*** Records to use ***

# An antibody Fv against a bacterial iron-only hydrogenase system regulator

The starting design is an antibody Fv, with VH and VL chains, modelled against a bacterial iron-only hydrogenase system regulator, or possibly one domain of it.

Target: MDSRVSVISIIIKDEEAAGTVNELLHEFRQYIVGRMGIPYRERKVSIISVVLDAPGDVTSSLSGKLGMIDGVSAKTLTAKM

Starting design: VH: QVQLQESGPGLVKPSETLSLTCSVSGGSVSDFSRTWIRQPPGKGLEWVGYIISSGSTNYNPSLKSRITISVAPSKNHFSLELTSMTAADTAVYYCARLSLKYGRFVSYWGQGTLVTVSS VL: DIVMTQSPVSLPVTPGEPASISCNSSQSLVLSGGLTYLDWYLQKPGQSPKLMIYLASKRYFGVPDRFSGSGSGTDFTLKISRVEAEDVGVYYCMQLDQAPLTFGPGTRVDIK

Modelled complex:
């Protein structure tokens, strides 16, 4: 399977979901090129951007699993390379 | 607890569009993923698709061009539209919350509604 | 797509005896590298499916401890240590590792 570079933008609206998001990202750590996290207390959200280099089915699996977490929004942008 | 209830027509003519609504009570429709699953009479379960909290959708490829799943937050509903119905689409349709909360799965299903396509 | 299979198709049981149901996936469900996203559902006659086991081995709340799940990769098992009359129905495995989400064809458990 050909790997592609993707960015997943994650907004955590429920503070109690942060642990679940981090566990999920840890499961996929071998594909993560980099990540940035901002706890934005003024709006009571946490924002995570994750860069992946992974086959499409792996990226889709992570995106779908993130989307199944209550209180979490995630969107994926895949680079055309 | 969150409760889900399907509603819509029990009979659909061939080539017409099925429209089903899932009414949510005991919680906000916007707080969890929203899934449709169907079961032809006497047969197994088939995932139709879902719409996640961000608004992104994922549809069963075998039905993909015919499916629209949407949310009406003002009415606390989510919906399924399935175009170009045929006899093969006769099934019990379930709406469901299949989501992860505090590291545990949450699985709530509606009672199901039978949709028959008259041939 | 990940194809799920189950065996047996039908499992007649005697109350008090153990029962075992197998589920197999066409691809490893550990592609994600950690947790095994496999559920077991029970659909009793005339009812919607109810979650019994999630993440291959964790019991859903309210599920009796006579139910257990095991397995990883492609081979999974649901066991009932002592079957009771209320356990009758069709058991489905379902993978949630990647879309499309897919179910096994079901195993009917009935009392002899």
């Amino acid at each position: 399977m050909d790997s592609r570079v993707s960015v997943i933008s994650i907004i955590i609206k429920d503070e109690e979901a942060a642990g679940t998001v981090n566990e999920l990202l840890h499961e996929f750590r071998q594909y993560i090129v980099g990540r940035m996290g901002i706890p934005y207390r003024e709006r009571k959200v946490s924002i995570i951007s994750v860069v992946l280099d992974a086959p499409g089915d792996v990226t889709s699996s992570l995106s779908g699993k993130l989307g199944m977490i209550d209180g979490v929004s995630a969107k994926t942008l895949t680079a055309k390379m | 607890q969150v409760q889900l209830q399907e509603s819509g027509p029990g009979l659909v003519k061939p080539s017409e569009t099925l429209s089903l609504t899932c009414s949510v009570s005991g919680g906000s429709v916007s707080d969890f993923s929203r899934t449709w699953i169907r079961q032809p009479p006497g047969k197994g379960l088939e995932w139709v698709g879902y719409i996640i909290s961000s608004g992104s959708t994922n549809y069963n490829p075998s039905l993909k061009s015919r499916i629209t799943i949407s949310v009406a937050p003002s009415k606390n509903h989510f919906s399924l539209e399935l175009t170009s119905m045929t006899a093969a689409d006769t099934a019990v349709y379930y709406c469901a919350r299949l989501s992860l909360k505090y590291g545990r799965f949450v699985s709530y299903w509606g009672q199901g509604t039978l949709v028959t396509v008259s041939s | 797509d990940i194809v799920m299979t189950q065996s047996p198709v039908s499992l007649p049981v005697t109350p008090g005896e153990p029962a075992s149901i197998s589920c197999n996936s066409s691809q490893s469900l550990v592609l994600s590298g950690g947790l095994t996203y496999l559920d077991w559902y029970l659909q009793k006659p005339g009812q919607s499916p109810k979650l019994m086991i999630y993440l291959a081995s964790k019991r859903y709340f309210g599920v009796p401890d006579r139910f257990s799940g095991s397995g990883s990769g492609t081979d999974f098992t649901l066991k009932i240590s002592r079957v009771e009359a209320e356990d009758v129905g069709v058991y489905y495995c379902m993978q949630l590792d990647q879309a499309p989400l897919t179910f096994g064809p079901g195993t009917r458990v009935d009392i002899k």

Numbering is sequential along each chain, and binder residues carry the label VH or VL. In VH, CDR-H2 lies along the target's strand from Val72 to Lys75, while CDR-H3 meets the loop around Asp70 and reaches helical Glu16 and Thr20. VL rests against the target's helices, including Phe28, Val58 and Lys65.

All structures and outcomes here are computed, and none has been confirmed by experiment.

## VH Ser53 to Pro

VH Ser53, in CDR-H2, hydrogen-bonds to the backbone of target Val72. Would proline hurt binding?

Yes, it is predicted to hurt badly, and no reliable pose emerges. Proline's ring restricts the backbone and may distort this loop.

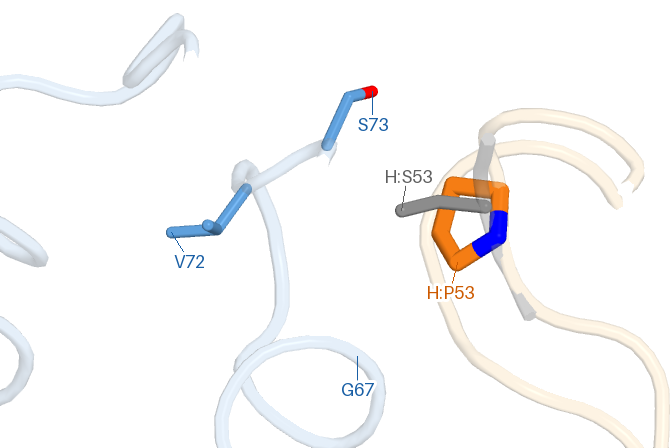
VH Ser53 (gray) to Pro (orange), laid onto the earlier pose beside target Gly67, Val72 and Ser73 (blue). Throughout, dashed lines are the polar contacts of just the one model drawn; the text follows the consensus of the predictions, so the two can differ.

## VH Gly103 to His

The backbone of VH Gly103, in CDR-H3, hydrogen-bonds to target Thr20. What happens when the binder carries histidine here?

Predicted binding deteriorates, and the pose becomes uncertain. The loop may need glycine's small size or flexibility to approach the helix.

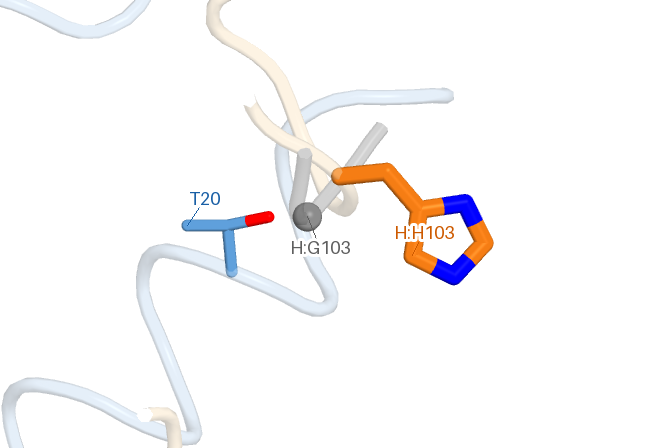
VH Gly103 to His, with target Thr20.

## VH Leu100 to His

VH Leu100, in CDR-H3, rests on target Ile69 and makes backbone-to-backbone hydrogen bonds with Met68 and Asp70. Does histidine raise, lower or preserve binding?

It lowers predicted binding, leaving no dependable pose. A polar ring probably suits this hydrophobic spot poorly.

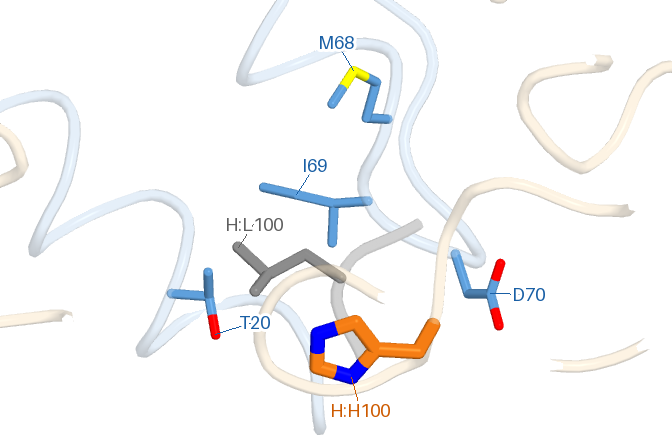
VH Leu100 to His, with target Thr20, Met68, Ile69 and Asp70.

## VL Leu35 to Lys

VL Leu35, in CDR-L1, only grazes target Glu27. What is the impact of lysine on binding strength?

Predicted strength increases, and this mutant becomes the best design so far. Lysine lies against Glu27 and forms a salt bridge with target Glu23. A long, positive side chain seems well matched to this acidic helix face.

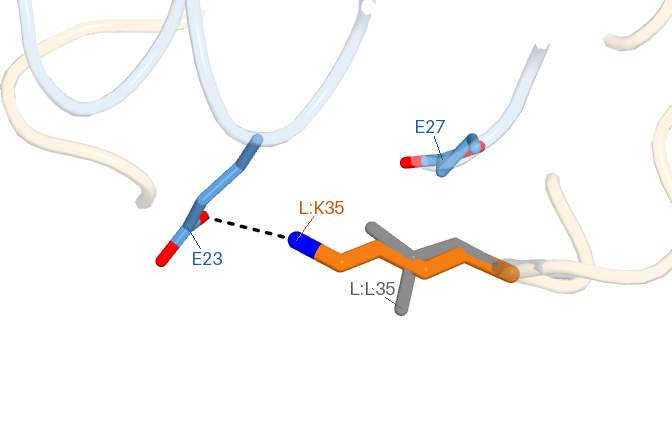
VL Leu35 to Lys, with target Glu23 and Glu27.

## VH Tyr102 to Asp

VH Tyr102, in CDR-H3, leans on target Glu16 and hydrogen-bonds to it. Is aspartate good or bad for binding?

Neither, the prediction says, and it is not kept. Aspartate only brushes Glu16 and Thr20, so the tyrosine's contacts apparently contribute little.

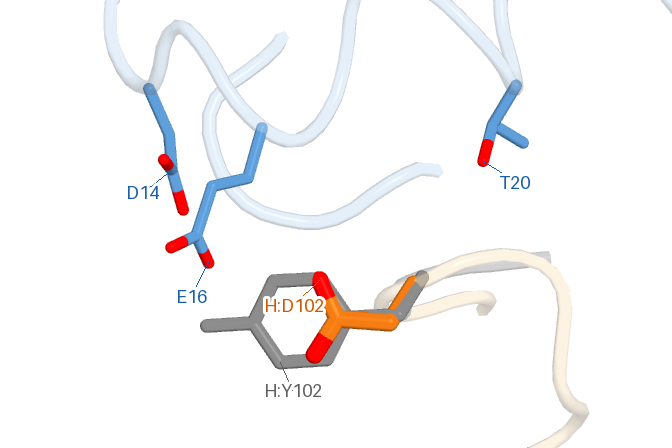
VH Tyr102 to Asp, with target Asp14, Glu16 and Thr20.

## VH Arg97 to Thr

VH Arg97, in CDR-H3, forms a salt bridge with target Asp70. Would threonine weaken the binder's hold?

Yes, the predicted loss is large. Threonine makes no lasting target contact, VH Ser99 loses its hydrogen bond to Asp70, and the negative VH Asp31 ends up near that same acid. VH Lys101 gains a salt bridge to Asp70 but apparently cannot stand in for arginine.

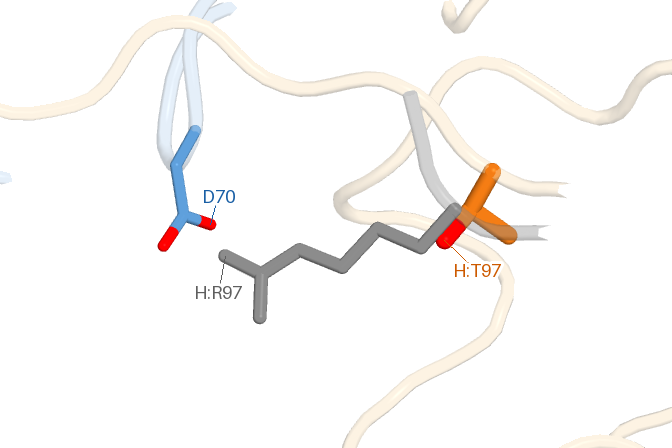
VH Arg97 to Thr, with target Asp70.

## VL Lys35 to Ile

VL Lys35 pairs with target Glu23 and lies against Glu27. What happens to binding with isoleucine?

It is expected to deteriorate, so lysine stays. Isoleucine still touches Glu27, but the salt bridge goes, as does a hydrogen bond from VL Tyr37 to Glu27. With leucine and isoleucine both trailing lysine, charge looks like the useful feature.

*** End of Records to use ***

Reproduce the lines above starting at the one with "VH Ser53 (gray)" and ending at the one with "## VH Leu100 to His", both included, exactly and with no pictures.

VH Ser53 (gray) to Pro (orange), laid onto the earlier pose beside target Gly67, Val72 and Ser73 (blue). Throughout, dashed lines are the polar contacts of just the one model drawn; the text follows the consensus of the predictions, so the two can differ.

## VH Gly103 to His

The backbone of VH Gly103, in CDR-H3, hydrogen-bonds to target Thr20. What happens when the binder carries histidine here?

Predicted binding deteriorates, and the pose becomes uncertain. The loop may need glycine's small size or flexibility to approach the helix.

VH Gly103 to His, with target Thr20.

## VH Leu100 to His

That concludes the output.